Hospital Drops Its Request for Hinckley Pass

Associated Press

A mental hospital criticized for withholding information about presidential assailant John W. Hinckley Jr. dropped its request Wednesday to give him an Easter pass.

The request was withdrawn "in order to assess the clinical significance of writings and other materials belonging to Mr. Hinckley which were heretofore unexamined by the hospital staff," St. Elizabeths Hospital officials said in a letter to U.S. District Judge Barrington D. Parker.

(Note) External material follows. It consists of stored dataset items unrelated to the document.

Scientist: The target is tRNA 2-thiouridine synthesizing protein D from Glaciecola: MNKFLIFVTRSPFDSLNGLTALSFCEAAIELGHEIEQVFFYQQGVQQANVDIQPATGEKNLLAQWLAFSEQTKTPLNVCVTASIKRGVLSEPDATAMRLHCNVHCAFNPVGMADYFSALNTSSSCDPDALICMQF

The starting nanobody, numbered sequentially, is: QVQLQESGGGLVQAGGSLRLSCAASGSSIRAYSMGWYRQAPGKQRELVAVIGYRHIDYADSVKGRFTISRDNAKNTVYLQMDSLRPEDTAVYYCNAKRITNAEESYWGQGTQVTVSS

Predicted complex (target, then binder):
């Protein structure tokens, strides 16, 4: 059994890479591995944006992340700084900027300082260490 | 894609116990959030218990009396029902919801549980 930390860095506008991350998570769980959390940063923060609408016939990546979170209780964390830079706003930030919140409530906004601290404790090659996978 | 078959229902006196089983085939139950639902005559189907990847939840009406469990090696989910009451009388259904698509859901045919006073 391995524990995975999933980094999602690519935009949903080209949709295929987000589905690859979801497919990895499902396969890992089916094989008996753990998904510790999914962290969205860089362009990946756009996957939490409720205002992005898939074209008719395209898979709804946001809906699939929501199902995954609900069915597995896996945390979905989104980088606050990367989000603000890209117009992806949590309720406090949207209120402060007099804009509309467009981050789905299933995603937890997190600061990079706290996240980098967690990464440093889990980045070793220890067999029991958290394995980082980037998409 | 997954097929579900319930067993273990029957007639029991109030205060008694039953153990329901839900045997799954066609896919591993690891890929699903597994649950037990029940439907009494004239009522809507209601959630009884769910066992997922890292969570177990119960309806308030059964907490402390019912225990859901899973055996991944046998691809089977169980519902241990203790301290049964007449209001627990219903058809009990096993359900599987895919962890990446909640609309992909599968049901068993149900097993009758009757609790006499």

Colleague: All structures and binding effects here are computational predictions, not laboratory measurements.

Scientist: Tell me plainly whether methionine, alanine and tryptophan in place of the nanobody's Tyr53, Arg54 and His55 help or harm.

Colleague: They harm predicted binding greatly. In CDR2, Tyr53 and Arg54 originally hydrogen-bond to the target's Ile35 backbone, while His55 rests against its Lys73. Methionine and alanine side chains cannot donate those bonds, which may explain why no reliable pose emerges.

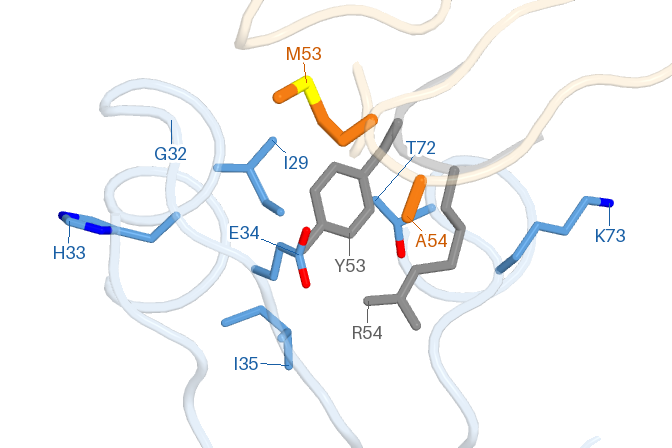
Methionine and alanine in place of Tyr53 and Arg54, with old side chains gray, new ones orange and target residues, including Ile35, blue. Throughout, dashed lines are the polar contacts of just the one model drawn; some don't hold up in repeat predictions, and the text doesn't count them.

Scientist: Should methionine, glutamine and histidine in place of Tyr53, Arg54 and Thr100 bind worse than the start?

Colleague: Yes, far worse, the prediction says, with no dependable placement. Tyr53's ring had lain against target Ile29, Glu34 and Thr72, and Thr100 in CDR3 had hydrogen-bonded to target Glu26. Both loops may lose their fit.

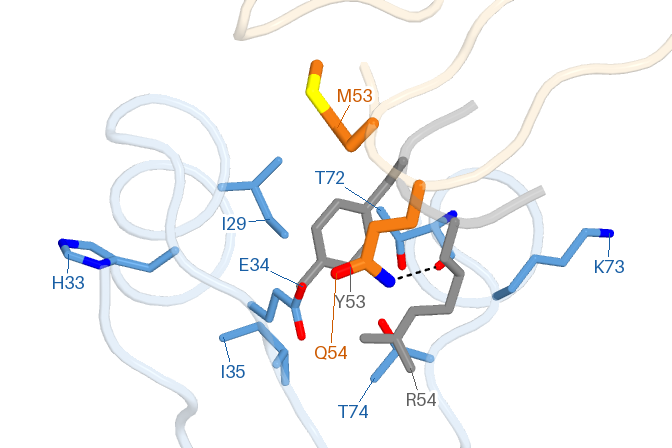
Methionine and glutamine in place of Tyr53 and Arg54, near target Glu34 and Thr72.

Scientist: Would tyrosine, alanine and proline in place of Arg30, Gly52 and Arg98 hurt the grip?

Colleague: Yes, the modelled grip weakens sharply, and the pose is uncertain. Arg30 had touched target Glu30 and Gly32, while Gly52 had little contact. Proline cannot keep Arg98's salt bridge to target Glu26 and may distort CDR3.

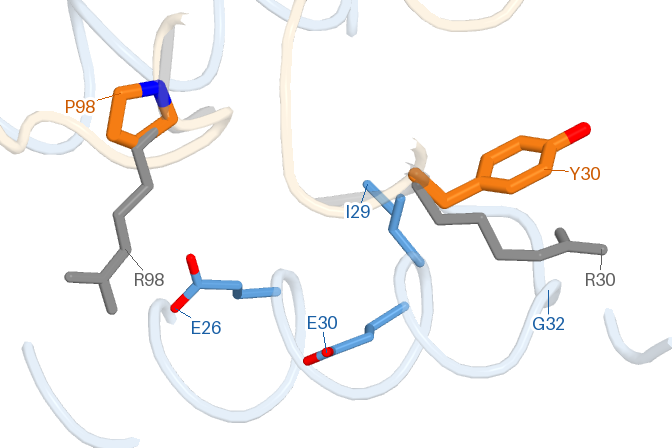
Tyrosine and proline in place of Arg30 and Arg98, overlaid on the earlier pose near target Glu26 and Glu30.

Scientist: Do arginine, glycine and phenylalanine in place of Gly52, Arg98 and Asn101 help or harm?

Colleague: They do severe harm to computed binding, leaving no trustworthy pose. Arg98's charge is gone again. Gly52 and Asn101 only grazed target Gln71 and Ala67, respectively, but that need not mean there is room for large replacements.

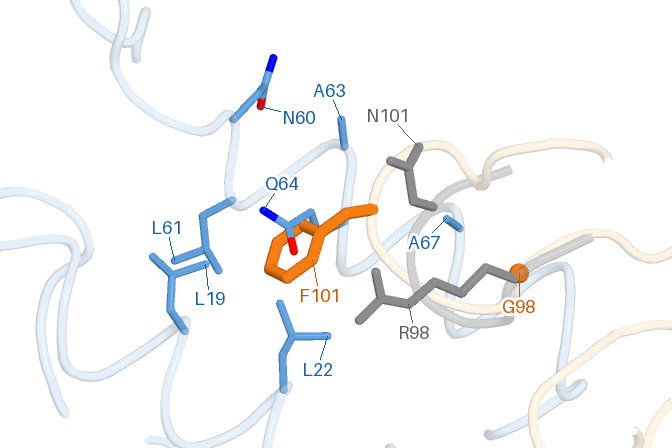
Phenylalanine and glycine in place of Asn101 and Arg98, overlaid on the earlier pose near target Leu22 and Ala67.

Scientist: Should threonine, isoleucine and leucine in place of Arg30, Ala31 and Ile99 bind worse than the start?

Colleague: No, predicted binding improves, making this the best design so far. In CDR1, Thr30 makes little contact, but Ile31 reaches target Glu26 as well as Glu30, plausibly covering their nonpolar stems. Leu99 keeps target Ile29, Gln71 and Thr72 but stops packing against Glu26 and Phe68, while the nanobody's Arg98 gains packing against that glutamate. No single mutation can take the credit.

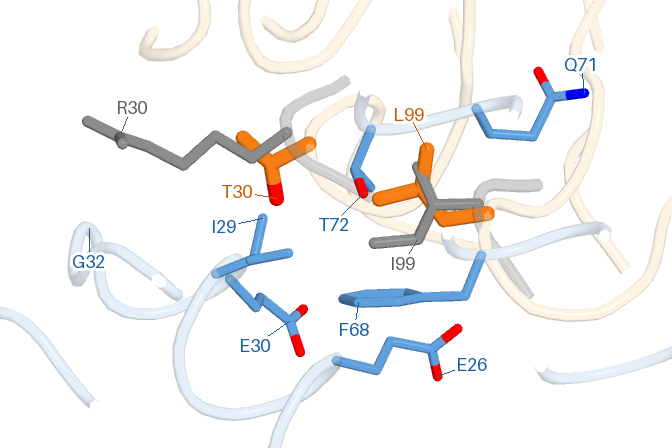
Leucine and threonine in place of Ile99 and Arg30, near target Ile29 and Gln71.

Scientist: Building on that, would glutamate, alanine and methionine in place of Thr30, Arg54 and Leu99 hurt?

The hospital's decision was made following courtroom disclosures earlier this week that Hinckley had exchanged a series of letters last year with Florida Death Row prisoner Theodore Bundy, a triple murderer who has been linked to three dozen unsolved murders.

New Materials Found

Hospital officials indicated in their letter that new materials found during a search of Hinckley's room Tuesday night had prompted their decision to withdraw the request that Hinckley be allowed to visit his parents.

Those materials were turned over to Parker, who had ordered Hinckley to produce all his letters, writings, poems and notes.

Hinckley, 30, was acquitted by reason of insanity in the March 30, 1981, shootings of President Reagan, presidential Press Secretary James S. Brady, a Secret Service agent and a city policeman. He was committed to St. Elizabeths by Parker following the verdict.

Dr. Harold Thomas, a hospital spokesman, said the decision to withdraw the visit request overruled the judgment of the psychiatrists treating Hinckley, who had recommended the Easter visit to his parents as "beneficial and therapeutic."

Parker granted the hospital's request to withdraw its motion to give Hinckley the weekend pass.

At an emergency hearing, the judge granted a government request to place any pertinent material under court seal after giving copies to Hinckley and the hospital.

"There is a great fear on our part that these materials might be returned to Mr. Hinckley, beyond the court's control and never be seen again," Assistant U.S. Atty. Roger Adelman told the judge.

Adelman said the material would be needed eventually to assess any future requests by the hospital to grant Hinckley off-ground visits or other privileges.